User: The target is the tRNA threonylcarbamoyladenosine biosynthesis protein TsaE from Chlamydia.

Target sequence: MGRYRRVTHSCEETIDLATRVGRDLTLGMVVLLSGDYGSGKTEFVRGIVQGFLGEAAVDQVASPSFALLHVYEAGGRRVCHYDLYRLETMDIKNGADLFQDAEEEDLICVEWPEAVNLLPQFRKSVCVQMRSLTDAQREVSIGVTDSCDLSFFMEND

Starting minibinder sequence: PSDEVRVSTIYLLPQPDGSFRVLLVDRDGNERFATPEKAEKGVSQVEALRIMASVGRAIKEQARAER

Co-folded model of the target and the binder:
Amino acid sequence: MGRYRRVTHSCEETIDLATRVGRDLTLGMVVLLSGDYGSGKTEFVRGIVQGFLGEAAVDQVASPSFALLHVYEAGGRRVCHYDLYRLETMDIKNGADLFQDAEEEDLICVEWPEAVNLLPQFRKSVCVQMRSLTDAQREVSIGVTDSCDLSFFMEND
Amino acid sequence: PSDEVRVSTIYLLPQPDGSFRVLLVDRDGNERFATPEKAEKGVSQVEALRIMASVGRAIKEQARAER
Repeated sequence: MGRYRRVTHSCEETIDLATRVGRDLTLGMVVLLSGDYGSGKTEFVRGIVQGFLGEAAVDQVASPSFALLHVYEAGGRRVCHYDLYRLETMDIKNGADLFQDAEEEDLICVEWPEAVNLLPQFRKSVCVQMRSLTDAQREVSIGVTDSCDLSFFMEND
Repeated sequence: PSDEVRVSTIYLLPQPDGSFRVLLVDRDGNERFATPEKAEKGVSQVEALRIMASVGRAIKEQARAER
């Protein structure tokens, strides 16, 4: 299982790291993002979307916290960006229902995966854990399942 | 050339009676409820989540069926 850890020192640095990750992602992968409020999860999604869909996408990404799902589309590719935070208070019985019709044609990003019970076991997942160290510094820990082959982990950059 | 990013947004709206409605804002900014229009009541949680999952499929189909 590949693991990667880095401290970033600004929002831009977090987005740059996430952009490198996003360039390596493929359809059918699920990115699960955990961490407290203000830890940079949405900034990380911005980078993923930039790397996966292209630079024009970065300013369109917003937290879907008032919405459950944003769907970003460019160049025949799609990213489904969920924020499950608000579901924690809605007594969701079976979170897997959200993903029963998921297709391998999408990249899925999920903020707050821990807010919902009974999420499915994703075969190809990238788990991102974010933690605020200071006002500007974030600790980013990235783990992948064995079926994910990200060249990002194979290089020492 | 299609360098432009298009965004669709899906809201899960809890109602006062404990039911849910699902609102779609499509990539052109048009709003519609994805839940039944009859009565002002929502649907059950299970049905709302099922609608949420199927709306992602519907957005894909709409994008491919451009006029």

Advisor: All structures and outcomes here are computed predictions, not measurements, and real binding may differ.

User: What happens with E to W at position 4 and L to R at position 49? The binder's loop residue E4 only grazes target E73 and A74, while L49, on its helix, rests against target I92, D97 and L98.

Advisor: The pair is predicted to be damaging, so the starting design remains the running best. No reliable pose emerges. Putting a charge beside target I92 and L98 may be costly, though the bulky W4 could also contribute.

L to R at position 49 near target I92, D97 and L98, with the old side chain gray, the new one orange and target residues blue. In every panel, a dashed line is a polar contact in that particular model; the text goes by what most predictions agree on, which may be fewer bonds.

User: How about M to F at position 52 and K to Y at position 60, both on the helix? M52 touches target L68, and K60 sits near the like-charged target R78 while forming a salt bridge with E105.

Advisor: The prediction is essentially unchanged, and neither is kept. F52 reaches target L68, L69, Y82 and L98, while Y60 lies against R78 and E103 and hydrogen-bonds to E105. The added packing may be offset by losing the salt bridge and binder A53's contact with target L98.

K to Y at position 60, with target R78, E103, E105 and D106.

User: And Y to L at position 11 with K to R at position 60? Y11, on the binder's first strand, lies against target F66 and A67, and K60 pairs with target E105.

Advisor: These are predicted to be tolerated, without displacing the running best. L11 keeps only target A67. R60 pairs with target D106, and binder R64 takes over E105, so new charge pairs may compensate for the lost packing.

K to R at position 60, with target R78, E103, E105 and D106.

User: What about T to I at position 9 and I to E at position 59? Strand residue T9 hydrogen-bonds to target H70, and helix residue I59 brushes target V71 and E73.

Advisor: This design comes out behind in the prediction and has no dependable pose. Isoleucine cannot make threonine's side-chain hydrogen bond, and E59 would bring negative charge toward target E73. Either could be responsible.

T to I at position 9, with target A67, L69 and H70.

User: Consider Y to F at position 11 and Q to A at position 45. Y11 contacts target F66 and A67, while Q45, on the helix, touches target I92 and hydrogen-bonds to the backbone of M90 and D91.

----

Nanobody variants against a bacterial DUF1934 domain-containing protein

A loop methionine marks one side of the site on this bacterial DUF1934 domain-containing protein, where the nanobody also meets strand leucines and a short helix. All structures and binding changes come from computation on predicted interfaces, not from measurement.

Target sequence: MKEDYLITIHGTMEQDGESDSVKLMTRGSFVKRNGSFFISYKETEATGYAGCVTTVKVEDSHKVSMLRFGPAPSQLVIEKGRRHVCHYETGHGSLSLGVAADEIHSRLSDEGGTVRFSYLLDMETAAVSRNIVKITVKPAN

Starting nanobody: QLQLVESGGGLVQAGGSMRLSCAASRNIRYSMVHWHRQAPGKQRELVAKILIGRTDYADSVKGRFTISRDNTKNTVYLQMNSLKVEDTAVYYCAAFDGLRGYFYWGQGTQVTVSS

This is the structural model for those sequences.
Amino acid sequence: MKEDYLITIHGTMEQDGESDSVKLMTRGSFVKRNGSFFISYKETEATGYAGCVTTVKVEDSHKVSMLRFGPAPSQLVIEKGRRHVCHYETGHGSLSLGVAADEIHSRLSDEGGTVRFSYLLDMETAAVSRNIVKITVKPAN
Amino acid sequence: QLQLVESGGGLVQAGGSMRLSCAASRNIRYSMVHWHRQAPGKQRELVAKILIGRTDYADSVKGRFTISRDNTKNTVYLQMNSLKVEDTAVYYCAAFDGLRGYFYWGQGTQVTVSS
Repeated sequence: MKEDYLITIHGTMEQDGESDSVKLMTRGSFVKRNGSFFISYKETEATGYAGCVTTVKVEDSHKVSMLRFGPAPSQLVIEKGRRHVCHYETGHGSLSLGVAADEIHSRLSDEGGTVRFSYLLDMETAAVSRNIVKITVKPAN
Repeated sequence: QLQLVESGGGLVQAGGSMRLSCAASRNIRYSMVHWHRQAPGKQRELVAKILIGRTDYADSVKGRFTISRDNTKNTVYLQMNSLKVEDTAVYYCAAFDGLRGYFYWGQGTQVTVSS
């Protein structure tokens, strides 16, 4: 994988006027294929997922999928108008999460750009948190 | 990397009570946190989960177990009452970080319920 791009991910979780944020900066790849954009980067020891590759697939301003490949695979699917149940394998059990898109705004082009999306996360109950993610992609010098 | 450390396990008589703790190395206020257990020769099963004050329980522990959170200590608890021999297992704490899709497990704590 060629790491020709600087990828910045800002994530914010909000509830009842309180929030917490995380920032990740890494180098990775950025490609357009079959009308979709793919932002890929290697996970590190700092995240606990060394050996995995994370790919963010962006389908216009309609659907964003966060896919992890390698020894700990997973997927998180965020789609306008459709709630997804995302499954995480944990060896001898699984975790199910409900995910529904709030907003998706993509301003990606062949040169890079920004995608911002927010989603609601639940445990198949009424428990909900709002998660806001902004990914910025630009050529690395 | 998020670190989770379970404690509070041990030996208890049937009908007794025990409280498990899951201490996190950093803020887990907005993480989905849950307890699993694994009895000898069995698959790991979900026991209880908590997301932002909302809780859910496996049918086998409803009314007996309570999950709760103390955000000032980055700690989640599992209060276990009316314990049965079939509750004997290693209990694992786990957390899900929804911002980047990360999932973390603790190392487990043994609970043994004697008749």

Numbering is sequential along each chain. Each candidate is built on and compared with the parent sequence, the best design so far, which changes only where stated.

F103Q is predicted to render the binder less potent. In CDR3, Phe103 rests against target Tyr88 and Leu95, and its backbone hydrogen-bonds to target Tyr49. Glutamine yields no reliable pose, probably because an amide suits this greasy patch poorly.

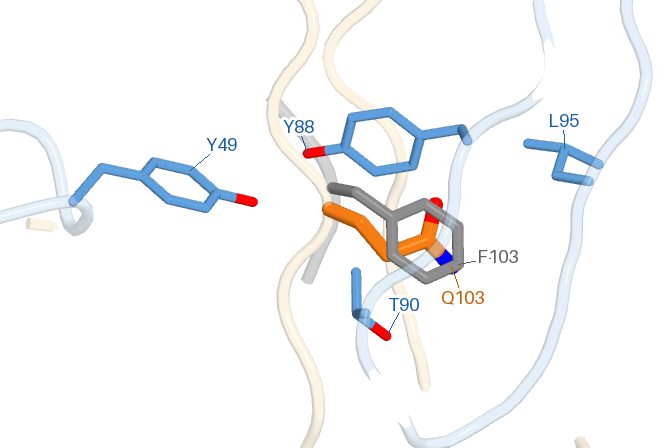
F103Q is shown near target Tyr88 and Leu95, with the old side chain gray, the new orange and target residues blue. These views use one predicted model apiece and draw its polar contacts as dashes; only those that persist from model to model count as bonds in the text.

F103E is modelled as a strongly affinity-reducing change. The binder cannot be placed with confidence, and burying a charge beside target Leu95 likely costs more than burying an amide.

----

- EXERCISE DETAILS -
Every line from the line containing "K to R at position 60, with" through the line containing "User: Consider Y" in the records above must be retyped exactly. Leave out the rest.

- ANSWER AREA -
K to R at position 60, with target R78, E103, E105 and D106.

User: What about T to I at position 9 and I to E at position 59? Strand residue T9 hydrogen-bonds to target H70, and helix residue I59 brushes target V71 and E73.

Advisor: This design comes out behind in the prediction and has no dependable pose. Isoleucine cannot make threonine's side-chain hydrogen bond, and E59 would bring negative charge toward target E73. Either could be responsible.

T to I at position 9, with target A67, L69 and H70.

User: Consider Y to F at position 11 and Q to A at position 45. Y11 contacts target F66 and A67, while Q45, on the helix, touches target I92 and hydrogen-bonds to the backbone of M90 and D91.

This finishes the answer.